> [DATA LISTING]

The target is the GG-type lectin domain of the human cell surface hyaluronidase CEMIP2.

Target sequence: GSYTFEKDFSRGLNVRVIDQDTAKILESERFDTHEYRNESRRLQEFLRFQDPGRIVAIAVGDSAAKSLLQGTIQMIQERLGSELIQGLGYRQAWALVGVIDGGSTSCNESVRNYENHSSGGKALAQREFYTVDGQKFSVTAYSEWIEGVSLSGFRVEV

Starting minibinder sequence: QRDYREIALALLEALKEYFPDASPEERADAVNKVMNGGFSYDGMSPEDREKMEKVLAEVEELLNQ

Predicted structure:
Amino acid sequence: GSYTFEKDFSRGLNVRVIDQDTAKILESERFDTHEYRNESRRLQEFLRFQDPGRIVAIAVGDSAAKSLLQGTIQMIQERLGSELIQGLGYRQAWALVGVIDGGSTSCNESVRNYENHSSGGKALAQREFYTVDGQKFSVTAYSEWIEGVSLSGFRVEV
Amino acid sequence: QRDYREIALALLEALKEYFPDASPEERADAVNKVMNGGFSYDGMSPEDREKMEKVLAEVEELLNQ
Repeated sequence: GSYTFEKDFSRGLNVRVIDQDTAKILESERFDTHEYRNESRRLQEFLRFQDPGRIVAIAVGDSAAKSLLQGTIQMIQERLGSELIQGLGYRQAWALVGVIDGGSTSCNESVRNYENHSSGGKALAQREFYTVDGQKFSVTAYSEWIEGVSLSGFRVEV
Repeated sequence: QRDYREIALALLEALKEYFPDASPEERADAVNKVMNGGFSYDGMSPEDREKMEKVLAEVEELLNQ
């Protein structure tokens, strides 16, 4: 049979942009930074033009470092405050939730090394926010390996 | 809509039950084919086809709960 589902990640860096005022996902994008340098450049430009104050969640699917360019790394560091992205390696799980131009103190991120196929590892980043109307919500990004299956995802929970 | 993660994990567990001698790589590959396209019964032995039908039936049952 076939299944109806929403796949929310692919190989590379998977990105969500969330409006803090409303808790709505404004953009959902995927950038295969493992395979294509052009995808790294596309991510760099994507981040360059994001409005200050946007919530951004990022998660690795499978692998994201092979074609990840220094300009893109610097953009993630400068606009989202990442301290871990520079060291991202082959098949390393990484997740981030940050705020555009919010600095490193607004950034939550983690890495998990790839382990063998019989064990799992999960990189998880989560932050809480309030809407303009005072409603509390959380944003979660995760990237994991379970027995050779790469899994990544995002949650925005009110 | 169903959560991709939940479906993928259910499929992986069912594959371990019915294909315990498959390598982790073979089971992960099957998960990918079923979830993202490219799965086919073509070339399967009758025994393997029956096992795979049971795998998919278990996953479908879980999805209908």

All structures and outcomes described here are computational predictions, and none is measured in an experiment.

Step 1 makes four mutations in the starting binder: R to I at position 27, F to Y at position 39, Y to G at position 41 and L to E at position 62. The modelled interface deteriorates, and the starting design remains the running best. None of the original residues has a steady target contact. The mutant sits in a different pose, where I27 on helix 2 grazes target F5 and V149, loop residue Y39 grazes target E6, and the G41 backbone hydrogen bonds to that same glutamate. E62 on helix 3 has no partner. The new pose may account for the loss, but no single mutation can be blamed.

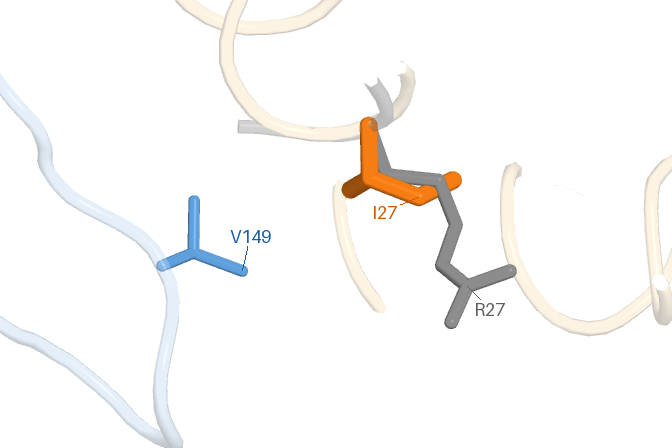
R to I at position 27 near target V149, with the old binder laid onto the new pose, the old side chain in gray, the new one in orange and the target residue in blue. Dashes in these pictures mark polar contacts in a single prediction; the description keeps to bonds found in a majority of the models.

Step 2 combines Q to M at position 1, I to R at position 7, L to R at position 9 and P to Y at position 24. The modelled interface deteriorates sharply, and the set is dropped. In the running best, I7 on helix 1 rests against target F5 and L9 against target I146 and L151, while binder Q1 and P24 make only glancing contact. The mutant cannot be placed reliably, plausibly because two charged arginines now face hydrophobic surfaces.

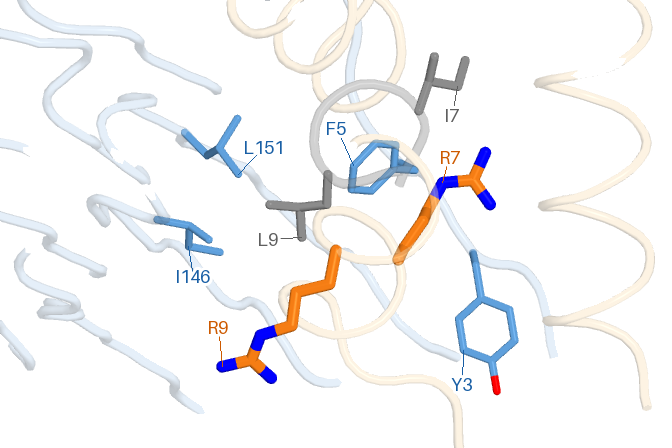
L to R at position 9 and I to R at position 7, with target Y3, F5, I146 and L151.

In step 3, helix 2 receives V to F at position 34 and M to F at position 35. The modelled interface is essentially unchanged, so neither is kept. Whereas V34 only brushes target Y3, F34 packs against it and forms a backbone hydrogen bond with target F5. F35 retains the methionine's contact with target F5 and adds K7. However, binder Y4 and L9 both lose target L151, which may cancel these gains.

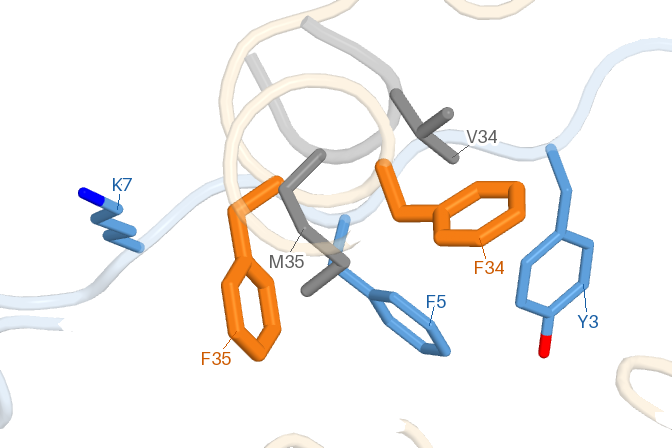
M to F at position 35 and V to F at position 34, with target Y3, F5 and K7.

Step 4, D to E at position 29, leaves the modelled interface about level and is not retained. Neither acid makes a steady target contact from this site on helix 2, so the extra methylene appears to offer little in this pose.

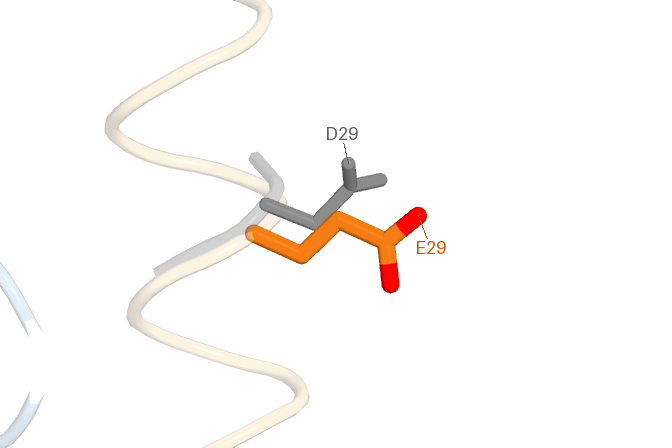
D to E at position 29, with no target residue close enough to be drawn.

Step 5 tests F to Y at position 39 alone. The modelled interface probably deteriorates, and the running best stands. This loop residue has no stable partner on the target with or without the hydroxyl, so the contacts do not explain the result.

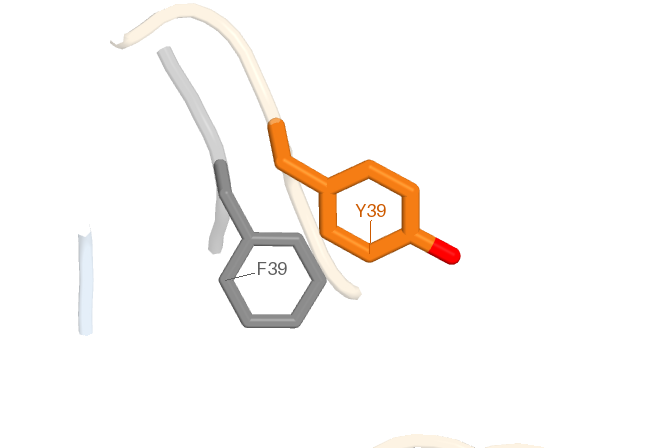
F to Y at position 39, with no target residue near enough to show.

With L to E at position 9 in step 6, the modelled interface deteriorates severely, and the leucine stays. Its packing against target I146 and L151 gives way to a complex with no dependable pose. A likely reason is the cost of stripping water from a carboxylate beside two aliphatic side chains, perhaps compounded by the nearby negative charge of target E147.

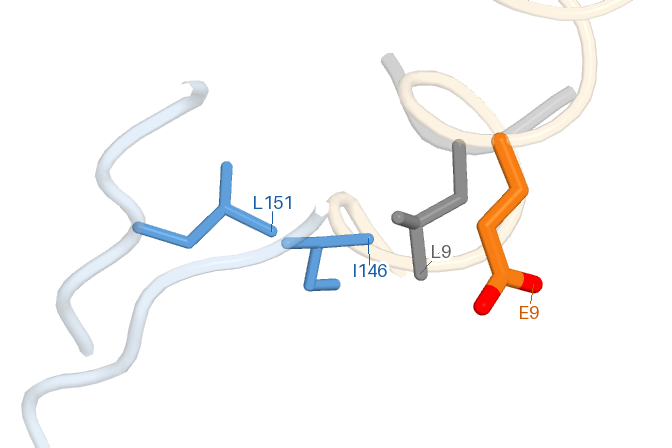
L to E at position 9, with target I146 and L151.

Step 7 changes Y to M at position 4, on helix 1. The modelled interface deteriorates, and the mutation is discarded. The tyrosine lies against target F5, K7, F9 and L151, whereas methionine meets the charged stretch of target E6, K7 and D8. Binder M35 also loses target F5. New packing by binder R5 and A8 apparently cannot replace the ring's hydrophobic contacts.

> [WHAT YOU ARE ASKED TO DO] Leaving the pictures out, set down all of the data again exactly.

> [TASK SOLUTION]
The target is the GG-type lectin domain of the human cell surface hyaluronidase CEMIP2.

Target sequence: GSYTFEKDFSRGLNVRVIDQDTAKILESERFDTHEYRNESRRLQEFLRFQDPGRIVAIAVGDSAAKSLLQGTIQMIQERLGSELIQGLGYRQAWALVGVIDGGSTSCNESVRNYENHSSGGKALAQREFYTVDGQKFSVTAYSEWIEGVSLSGFRVEV

Starting minibinder sequence: QRDYREIALALLEALKEYFPDASPEERADAVNKVMNGGFSYDGMSPEDREKMEKVLAEVEELLNQ

Predicted structure:
Amino acid sequence: GSYTFEKDFSRGLNVRVIDQDTAKILESERFDTHEYRNESRRLQEFLRFQDPGRIVAIAVGDSAAKSLLQGTIQMIQERLGSELIQGLGYRQAWALVGVIDGGSTSCNESVRNYENHSSGGKALAQREFYTVDGQKFSVTAYSEWIEGVSLSGFRVEV
Amino acid sequence: QRDYREIALALLEALKEYFPDASPEERADAVNKVMNGGFSYDGMSPEDREKMEKVLAEVEELLNQ
Repeated sequence: GSYTFEKDFSRGLNVRVIDQDTAKILESERFDTHEYRNESRRLQEFLRFQDPGRIVAIAVGDSAAKSLLQGTIQMIQERLGSELIQGLGYRQAWALVGVIDGGSTSCNESVRNYENHSSGGKALAQREFYTVDGQKFSVTAYSEWIEGVSLSGFRVEV
Repeated sequence: QRDYREIALALLEALKEYFPDASPEERADAVNKVMNGGFSYDGMSPEDREKMEKVLAEVEELLNQ
């Protein structure tokens, strides 16, 4: 049979942009930074033009470092405050939730090394926010390996 | 809509039950084919086809709960 589902990640860096005022996902994008340098450049430009104050969640699917360019790394560091992205390696799980131009103190991120196929590892980043109307919500990004299956995802929970 | 993660994990567990001698790589590959396209019964032995039908039936049952 076939299944109806929403796949929310692919190989590379998977990105969500969330409006803090409303808790709505404004953009959902995927950038295969493992395979294509052009995808790294596309991510760099994507981040360059994001409005200050946007919530951004990022998660690795499978692998994201092979074609990840220094300009893109610097953009993630400068606009989202990442301290871990520079060291991202082959098949390393990484997740981030940050705020555009919010600095490193607004950034939550983690890495998990790839382990063998019989064990799992999960990189998880989560932050809480309030809407303009005072409603509390959380944003979660995760990237994991379970027995050779790469899994990544995002949650925005009110 | 169903959560991709939940479906993928259910499929992986069912594959371990019915294909315990498959390598982790073979089971992960099957998960990918079923979830993202490219799965086919073509070339399967009758025994393997029956096992795979049971795998998919278990996953479908879980999805209908």

All structures and outcomes described here are computational predictions, and none is measured in an experiment.

Step 1 makes four mutations in the starting binder: R to I at position 27, F to Y at position 39, Y to G at position 41 and L to E at position 62. The modelled interface deteriorates, and the starting design remains the running best. None of the original residues has a steady target contact. The mutant sits in a different pose, where I27 on helix 2 grazes target F5 and V149, loop residue Y39 grazes target E6, and the G41 backbone hydrogen bonds to that same glutamate. E62 on helix 3 has no partner. The new pose may account for the loss, but no single mutation can be blamed.

R to I at position 27 near target V149, with the old binder laid onto the new pose, the old side chain in gray, the new one in orange and the target residue in blue. Dashes in these pictures mark polar contacts in a single prediction; the description keeps to bonds found in a majority of the models.

Step 2 combines Q to M at position 1, I to R at position 7, L to R at position 9 and P to Y at position 24. The modelled interface deteriorates sharply, and the set is dropped. In the running best, I7 on helix 1 rests against target F5 and L9 against target I146 and L151, while binder Q1 and P24 make only glancing contact. The mutant cannot be placed reliably, plausibly because two charged arginines now face hydrophobic surfaces.

L to R at position 9 and I to R at position 7, with target Y3, F5, I146 and L151.

In step 3, helix 2 receives V to F at position 34 and M to F at position 35. The modelled interface is essentially unchanged, so neither is kept. Whereas V34 only brushes target Y3, F34 packs against it and forms a backbone hydrogen bond with target F5. F35 retains the methionine's contact with target F5 and adds K7. However, binder Y4 and L9 both lose target L151, which may cancel these gains.

M to F at position 35 and V to F at position 34, with target Y3, F5 and K7.

Step 4, D to E at position 29, leaves the modelled interface about level and is not retained. Neither acid makes a steady target contact from this site on helix 2, so the extra methylene appears to offer little in this pose.

D to E at position 29, with no target residue close enough to be drawn.

Step 5 tests F to Y at position 39 alone. The modelled interface probably deteriorates, and the running best stands. This loop residue has no stable partner on the target with or without the hydroxyl, so the contacts do not explain the result.

F to Y at position 39, with no target residue near enough to show.

With L to E at position 9 in step 6, the modelled interface deteriorates severely, and the leucine stays. Its packing against target I146 and L151 gives way to a complex with no dependable pose. A likely reason is the cost of stripping water from a carboxylate beside two aliphatic side chains, perhaps compounded by the nearby negative charge of target E147.

L to E at position 9, with target I146 and L151.

Step 7 changes Y to M at position 4, on helix 1. The modelled interface deteriorates, and the mutation is discarded. The tyrosine lies against target F5, K7, F9 and L151, whereas methionine meets the charged stretch of target E6, K7 and D8. Binder M35 also loses target F5. New packing by binder R5 and A8 apparently cannot replace the ring's hydrophobic contacts.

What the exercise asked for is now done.